Dataset records

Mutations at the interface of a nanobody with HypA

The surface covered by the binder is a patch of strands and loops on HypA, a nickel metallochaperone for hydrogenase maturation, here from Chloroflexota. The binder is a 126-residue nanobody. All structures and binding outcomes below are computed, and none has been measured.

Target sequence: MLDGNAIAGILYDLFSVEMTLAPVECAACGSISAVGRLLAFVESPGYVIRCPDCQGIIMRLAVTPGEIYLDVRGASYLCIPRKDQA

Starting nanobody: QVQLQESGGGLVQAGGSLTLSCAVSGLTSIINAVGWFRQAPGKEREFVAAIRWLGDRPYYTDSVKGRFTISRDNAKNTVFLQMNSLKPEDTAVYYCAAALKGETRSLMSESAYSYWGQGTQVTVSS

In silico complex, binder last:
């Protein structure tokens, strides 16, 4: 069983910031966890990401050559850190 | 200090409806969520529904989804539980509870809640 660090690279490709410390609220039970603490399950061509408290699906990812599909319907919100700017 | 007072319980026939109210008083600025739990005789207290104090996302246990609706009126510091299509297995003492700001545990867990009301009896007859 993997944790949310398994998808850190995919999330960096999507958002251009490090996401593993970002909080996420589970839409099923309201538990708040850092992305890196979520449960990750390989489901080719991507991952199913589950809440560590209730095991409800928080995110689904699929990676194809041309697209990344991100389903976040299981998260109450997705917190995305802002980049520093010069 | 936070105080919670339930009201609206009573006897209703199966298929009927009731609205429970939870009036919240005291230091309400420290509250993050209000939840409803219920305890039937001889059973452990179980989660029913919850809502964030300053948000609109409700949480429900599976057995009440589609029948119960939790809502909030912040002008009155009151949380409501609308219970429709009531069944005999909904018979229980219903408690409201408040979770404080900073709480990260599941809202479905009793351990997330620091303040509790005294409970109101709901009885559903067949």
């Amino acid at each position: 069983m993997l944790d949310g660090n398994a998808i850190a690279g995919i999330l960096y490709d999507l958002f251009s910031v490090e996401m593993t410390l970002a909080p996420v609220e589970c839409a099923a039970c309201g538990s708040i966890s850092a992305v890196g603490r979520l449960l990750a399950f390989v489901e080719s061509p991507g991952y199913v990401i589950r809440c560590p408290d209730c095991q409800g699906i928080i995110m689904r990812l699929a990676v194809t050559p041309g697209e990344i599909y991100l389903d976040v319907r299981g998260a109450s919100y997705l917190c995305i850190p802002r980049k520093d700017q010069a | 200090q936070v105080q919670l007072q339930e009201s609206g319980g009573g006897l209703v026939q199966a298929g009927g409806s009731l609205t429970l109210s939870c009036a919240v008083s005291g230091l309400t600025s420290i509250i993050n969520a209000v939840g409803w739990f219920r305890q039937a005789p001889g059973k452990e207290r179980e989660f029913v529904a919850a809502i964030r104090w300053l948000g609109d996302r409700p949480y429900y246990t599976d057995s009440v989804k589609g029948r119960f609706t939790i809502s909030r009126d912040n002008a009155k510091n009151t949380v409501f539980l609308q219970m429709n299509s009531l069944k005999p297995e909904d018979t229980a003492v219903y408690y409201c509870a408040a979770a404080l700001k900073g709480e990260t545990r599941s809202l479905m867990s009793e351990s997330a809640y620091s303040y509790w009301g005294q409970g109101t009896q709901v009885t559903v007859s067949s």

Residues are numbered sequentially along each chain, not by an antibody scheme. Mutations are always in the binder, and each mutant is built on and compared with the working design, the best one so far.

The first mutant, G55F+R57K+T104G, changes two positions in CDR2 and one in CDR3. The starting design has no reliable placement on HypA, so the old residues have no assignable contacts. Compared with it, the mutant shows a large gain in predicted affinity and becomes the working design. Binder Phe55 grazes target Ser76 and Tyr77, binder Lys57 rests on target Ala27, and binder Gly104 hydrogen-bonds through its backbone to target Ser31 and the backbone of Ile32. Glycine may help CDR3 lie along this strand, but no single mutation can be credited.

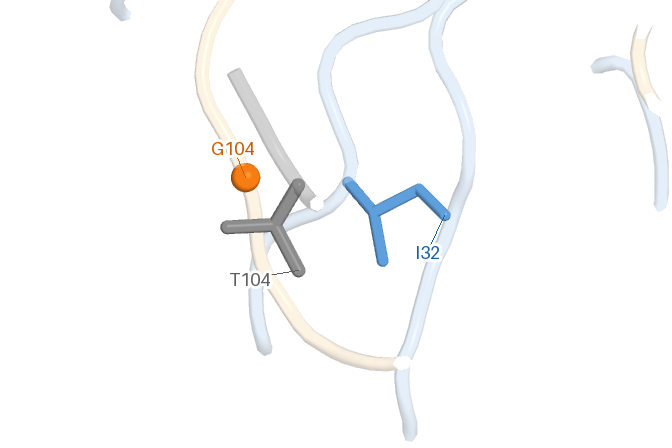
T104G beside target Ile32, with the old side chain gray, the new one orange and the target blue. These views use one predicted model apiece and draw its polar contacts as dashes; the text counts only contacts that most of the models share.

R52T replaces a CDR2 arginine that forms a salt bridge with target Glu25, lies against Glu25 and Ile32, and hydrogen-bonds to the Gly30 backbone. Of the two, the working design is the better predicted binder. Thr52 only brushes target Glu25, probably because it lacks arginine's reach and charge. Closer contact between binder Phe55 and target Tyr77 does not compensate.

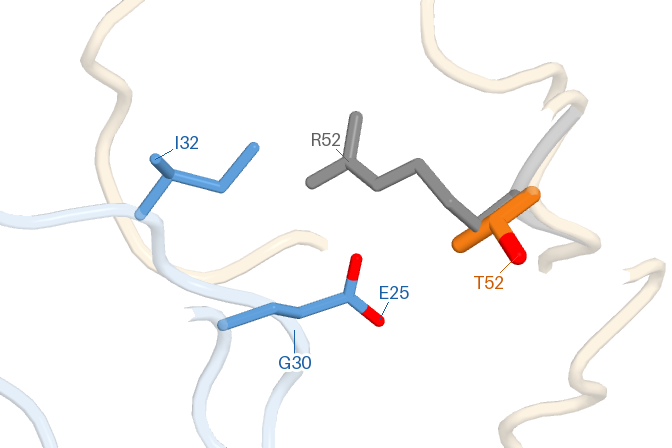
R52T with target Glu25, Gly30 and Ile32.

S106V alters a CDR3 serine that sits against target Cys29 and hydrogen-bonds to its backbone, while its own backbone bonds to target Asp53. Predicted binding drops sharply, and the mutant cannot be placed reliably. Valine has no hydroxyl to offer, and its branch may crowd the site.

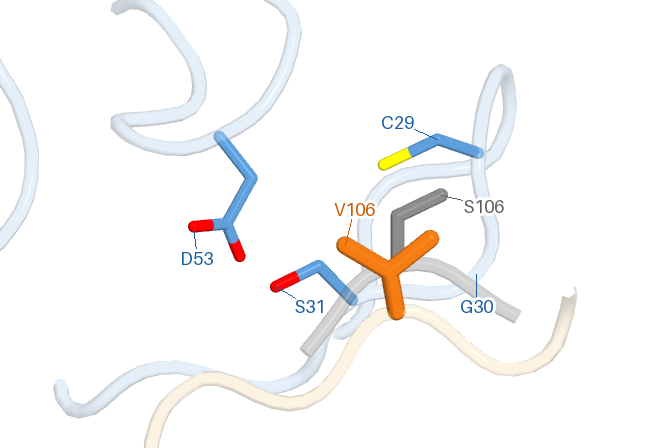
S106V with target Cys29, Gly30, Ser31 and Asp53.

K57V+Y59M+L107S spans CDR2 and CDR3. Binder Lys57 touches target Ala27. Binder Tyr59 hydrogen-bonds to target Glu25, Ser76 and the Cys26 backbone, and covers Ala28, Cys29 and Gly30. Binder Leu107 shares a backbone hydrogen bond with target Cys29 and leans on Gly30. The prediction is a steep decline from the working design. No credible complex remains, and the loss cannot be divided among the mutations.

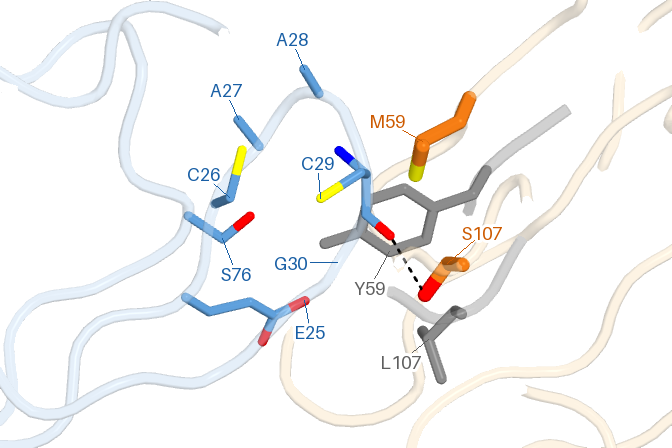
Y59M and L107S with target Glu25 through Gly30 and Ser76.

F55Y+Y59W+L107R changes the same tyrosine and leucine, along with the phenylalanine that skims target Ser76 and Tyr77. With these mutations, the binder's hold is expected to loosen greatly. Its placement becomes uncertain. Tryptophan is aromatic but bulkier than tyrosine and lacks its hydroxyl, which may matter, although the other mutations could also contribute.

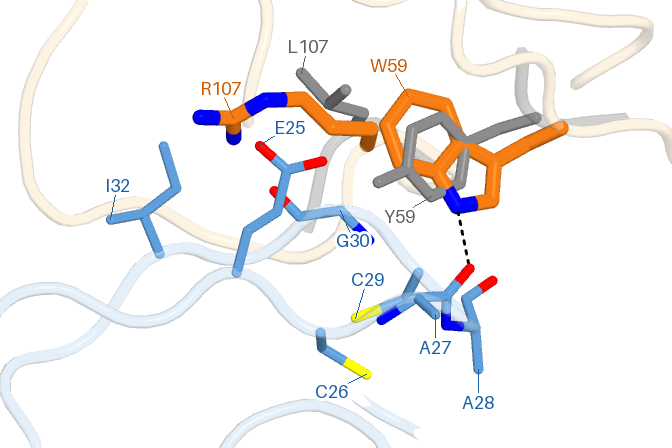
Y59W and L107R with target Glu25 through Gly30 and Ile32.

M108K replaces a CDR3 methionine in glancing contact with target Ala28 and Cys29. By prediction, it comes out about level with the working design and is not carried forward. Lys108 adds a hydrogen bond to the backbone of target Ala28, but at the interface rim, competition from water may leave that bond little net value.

_YOUR OBJECTIVE_: Pull out all lines from the entries above that include the word "placement".

_RESPONSE_:
The first mutant, G55F+R57K+T104G, changes two positions in CDR2 and one in CDR3. The starting design has no reliable placement on HypA, so the old residues have no assignable contacts. Compared with it, the mutant shows a large gain in predicted affinity and becomes the working design. Binder Phe55 grazes target Ser76 and Tyr77, binder Lys57 rests on target Ala27, and binder Gly104 hydrogen-bonds through its backbone to target Ser31 and the backbone of Ile32. Glycine may help CDR3 lie along this strand, but no single mutation can be credited.
F55Y+Y59W+L107R changes the same tyrosine and leucine, along with the phenylalanine that skims target Ser76 and Tyr77. With these mutations, the binder's hold is expected to loosen greatly. Its placement becomes uncertain. Tryptophan is aromatic but bulkier than tyrosine and lacks its hydroxyl, which may matter, although the other mutations could also contribute.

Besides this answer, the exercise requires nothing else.